__ACTIVITY__
What I need is an exact repeat of the lines from the one with "## 2. L15N and K55L" through the end of the listing below. Leave out every picture.

__RECORDED INFORMATION__
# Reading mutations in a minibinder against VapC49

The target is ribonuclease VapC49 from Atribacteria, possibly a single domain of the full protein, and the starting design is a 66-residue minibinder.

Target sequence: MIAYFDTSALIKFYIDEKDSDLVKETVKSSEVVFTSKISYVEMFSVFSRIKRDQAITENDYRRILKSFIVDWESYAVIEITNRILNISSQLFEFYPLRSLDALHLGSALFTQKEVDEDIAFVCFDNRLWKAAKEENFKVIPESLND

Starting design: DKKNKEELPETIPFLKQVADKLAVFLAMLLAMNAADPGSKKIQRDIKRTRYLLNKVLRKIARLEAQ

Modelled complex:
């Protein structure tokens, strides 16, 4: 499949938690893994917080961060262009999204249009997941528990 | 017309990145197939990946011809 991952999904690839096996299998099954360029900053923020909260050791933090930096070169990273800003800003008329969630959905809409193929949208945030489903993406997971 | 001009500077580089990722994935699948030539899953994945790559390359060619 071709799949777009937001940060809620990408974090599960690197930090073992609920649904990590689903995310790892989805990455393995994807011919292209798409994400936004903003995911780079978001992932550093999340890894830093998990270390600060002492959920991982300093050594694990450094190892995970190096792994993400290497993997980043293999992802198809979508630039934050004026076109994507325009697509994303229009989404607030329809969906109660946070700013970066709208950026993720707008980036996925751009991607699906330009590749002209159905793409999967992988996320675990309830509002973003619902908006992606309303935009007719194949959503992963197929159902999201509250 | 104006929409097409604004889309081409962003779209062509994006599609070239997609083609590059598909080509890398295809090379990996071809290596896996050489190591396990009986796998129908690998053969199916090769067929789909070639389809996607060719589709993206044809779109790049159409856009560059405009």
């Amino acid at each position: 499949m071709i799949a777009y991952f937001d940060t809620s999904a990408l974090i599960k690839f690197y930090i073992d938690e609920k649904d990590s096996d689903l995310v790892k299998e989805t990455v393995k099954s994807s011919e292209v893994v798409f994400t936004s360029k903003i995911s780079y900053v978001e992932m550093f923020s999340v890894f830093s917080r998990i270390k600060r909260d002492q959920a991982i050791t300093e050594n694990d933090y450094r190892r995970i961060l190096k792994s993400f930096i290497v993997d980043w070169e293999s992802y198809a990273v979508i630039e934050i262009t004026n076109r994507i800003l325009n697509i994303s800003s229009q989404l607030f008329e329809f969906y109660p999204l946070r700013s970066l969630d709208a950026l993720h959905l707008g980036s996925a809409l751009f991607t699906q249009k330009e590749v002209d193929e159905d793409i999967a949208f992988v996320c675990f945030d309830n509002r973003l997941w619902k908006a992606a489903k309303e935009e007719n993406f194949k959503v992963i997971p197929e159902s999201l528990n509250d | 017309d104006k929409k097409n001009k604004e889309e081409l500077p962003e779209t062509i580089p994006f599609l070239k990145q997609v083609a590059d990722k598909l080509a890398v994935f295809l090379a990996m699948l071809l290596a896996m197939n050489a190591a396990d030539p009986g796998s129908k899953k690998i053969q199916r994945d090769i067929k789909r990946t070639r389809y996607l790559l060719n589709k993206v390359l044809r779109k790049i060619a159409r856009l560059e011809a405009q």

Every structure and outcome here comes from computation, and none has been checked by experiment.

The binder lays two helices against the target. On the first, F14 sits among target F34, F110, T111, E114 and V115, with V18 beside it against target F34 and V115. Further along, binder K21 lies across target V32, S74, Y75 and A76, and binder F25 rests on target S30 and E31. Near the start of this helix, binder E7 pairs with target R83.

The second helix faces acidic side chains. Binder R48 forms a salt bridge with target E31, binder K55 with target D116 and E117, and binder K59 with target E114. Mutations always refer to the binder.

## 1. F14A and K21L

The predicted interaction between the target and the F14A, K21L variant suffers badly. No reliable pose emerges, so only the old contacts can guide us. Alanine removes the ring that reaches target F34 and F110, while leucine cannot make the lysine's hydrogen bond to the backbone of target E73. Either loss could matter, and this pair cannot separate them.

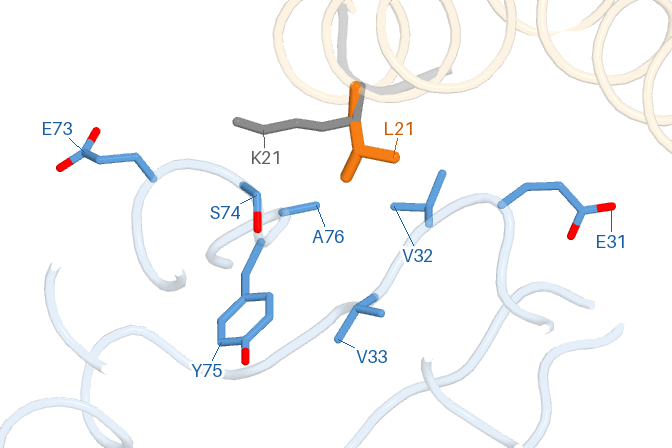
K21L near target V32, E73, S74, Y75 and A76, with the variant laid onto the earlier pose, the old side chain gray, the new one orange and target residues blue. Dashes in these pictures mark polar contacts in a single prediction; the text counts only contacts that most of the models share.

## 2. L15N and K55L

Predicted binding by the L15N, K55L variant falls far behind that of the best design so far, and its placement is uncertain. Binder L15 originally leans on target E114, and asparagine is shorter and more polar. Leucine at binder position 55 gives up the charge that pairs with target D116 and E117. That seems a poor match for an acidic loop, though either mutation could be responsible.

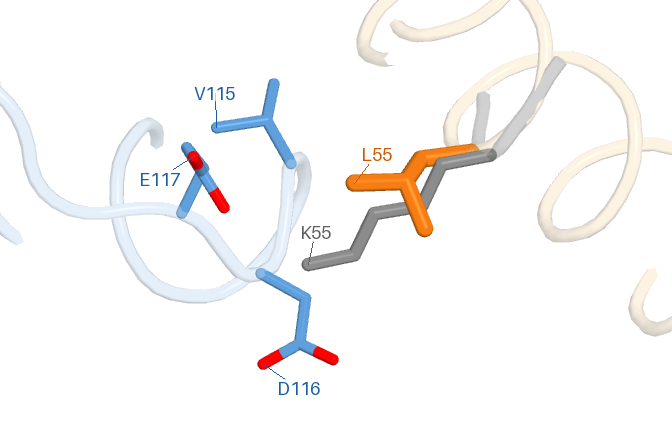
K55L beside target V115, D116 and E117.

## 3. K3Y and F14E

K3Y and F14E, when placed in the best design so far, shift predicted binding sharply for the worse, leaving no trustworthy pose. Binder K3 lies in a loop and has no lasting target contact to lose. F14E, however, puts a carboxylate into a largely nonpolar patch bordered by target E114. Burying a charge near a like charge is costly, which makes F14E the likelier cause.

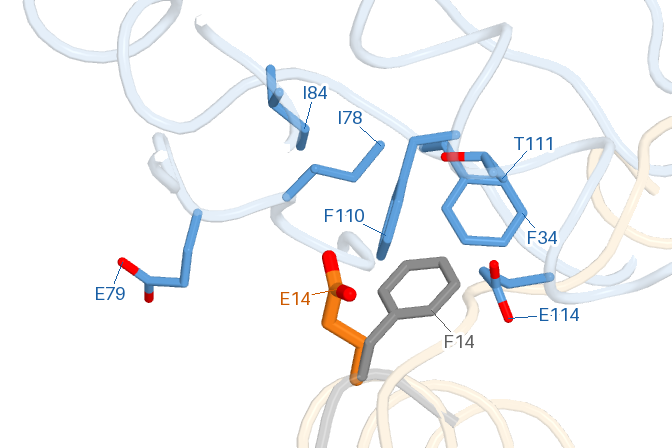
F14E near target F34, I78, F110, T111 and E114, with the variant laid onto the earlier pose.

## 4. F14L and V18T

__OUTPUT OF THE EXERCISE__
## 2. L15N and K55L

Predicted binding by the L15N, K55L variant falls far behind that of the best design so far, and its placement is uncertain. Binder L15 originally leans on target E114, and asparagine is shorter and more polar. Leucine at binder position 55 gives up the charge that pairs with target D116 and E117. That seems a poor match for an acidic loop, though either mutation could be responsible.

K55L beside target V115, D116 and E117.

## 3. K3Y and F14E

K3Y and F14E, when placed in the best design so far, shift predicted binding sharply for the worse, leaving no trustworthy pose. Binder K3 lies in a loop and has no lasting target contact to lose. F14E, however, puts a carboxylate into a largely nonpolar patch bordered by target E114. Burying a charge near a like charge is costly, which makes F14E the likelier cause.

F14E near target F34, I78, F110, T111 and E114, with the variant laid onto the earlier pose.

## 4. F14L and V18T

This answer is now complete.